Mutations Newly Found in Families Link Problems with Calcium Metabolism to PF
Mutations in two genes, S100A3 and S100A13, were found to be linked to an atypical, early onset form of pulmonary fibrosis (PF) in two families in Saudi Arabia.
The newly identified gene variants add to knowledge of the underlying mechanisms of PF development, and further support the involvement of calcium metabolism in this disease.
The cases were described in the study “An atypical pulmonary fibrosis is associated with co-inheritance of mutations in the calcium binding protein genes S100A3 and S100A13,” which was published in the European Respiratory Journal by a team led by researchers at King Faisal Specialist Hospital and Research Centre in Riyadh.
In one of these families, three siblings — from a total of seven children born to consanguineous parents — developed PF at 12 and 13 years old. Both parents and the remaining siblings were healthy, while all three children had an identical clinical presentation of the disease, with breathing difficulties that began in their early teen years but no additional organ manifestations.
PF was confirmed by chest computed tomography (CT) imaging, and showed extensive involvement at the core of the lungs. Pulmonary function tests revealed that they had severe respiratory restriction and poor oxygen transfer.
Their respiratory symptoms worsen significantly with age, and all three children developed chronic type 2 respiratory failure — with elevated blood carbon dioxide levels — that required noninvasive ventilation. Two underwent a lung transplant, but died at 22 and 23 years old due to complications with the transplanted lungs. The third sibling died at age 23 of severe respiratory failure.
Four third-degree cousins of these siblings had a similar clinical profile. Two girls died of respiratory failure in their late 20s without any further medical characterization. The other two girls had an early onset of respiratory symptoms and signs of PF with a pattern of severe respiratory restriction, but no evidence of disease in other organs.
In a second family, researchers identified six siblings from a total of 10 children who showed a strikingly similar clinical pattern to the unrelated family.
Four of the affected children (two girls and two boys) died of lung disease between the ages of 25 and 32. The surviving sisters developed initial respiratory symptoms in their teens, which then progressed to a severe respiratory restriction pattern.

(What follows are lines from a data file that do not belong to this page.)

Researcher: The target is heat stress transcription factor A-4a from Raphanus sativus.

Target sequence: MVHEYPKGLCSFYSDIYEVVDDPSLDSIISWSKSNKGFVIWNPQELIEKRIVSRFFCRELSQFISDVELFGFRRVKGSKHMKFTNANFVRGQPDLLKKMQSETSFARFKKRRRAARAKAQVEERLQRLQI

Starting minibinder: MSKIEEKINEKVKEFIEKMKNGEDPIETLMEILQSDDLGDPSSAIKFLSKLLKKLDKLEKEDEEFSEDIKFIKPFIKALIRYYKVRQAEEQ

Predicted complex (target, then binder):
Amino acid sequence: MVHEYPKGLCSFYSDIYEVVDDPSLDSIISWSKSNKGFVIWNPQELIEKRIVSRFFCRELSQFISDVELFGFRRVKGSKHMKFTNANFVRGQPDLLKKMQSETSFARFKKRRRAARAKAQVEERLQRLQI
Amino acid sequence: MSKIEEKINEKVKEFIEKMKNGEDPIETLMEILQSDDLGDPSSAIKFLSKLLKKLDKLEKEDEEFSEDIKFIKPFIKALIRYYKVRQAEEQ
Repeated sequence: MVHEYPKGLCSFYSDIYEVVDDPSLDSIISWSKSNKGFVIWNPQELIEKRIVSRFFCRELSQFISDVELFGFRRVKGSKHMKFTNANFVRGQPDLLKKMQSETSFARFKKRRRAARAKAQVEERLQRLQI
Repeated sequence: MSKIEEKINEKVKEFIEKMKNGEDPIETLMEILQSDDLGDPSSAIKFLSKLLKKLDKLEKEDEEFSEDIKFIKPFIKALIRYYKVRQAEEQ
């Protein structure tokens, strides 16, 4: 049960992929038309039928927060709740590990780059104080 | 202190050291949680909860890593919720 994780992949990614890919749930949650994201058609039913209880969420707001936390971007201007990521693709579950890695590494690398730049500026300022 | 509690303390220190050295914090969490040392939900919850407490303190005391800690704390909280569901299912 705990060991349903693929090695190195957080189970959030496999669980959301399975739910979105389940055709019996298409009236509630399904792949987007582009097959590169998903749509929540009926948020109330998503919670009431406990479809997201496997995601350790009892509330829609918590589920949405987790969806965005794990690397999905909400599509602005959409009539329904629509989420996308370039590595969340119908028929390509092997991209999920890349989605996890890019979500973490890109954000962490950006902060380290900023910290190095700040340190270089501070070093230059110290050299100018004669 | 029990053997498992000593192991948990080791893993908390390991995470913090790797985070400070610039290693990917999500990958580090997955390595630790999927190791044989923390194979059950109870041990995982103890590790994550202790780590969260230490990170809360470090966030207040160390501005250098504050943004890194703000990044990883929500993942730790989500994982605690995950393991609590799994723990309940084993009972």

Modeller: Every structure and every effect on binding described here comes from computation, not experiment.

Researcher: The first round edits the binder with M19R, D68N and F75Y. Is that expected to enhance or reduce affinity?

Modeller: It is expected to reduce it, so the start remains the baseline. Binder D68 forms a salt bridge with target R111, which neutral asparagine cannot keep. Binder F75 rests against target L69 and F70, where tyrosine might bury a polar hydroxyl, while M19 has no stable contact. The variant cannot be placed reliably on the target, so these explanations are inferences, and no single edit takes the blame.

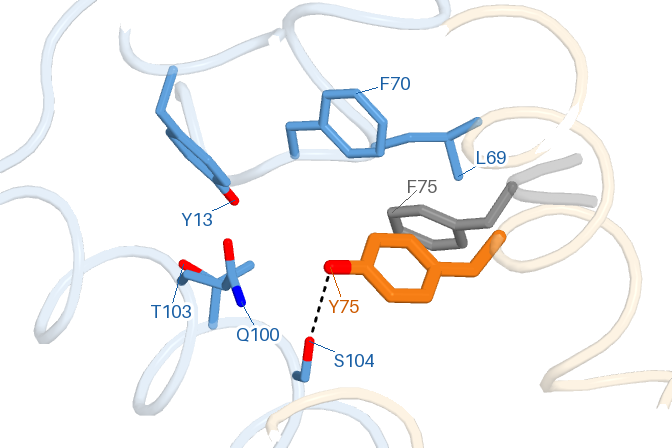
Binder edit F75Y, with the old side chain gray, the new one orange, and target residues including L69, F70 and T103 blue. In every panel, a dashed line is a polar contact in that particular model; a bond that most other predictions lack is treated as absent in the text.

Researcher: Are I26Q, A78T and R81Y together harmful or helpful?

One sister underwent a lung transplant at 27, and is now 35 years old and in good health. The other is on the waiting list for a lung transplant.
Evaluation of both families failed to identify autoimmune or environmental factors that could explain their symptoms and overall disease progression.
Researchers instead suspected that these patients had a genetic form of PF.
Evaluation of 13 elements (both affected and unaffected) from the two families showed they were carriers of mutations in the S100A3 and S100A13 genes, which encode proteins that are involved in calcium metabolism and balance.
The identified mutations were found to negatively affect protein levels, leading to significantly lower calcium release in fibroblasts (connective tissue cells) of patients compared to healthy controls. Mitochondria (a cell’s energy source) in patient fibroblasts also showed structural abnormalities and impaired activity, resulting in a greater production of damaging oxidative compounds.
Overall, the study provides evidence that S100A3 and S100A13 proteins play a role in the development of an atypical form of PF characterized by early onset and respiratory constriction.
These data demonstrate that “inheritance of mutations in S100A3 and S100A13 underlie the pathophysiology of pulmonary fibrosis associated with a significant reduction of both proteins,” the researchers concluded.
Computational analysis and experimental data confirmed that co-inheritance of both S100A3 and S100A13 mutations are associated with PF, but “it remains unclear if either variant alone is sufficient to cause disease,” they added.
Data also suggested that a re-balancing of calcium metabolism (a “calcium-based therapy”) may be way an attractive way of managing or reversing PF.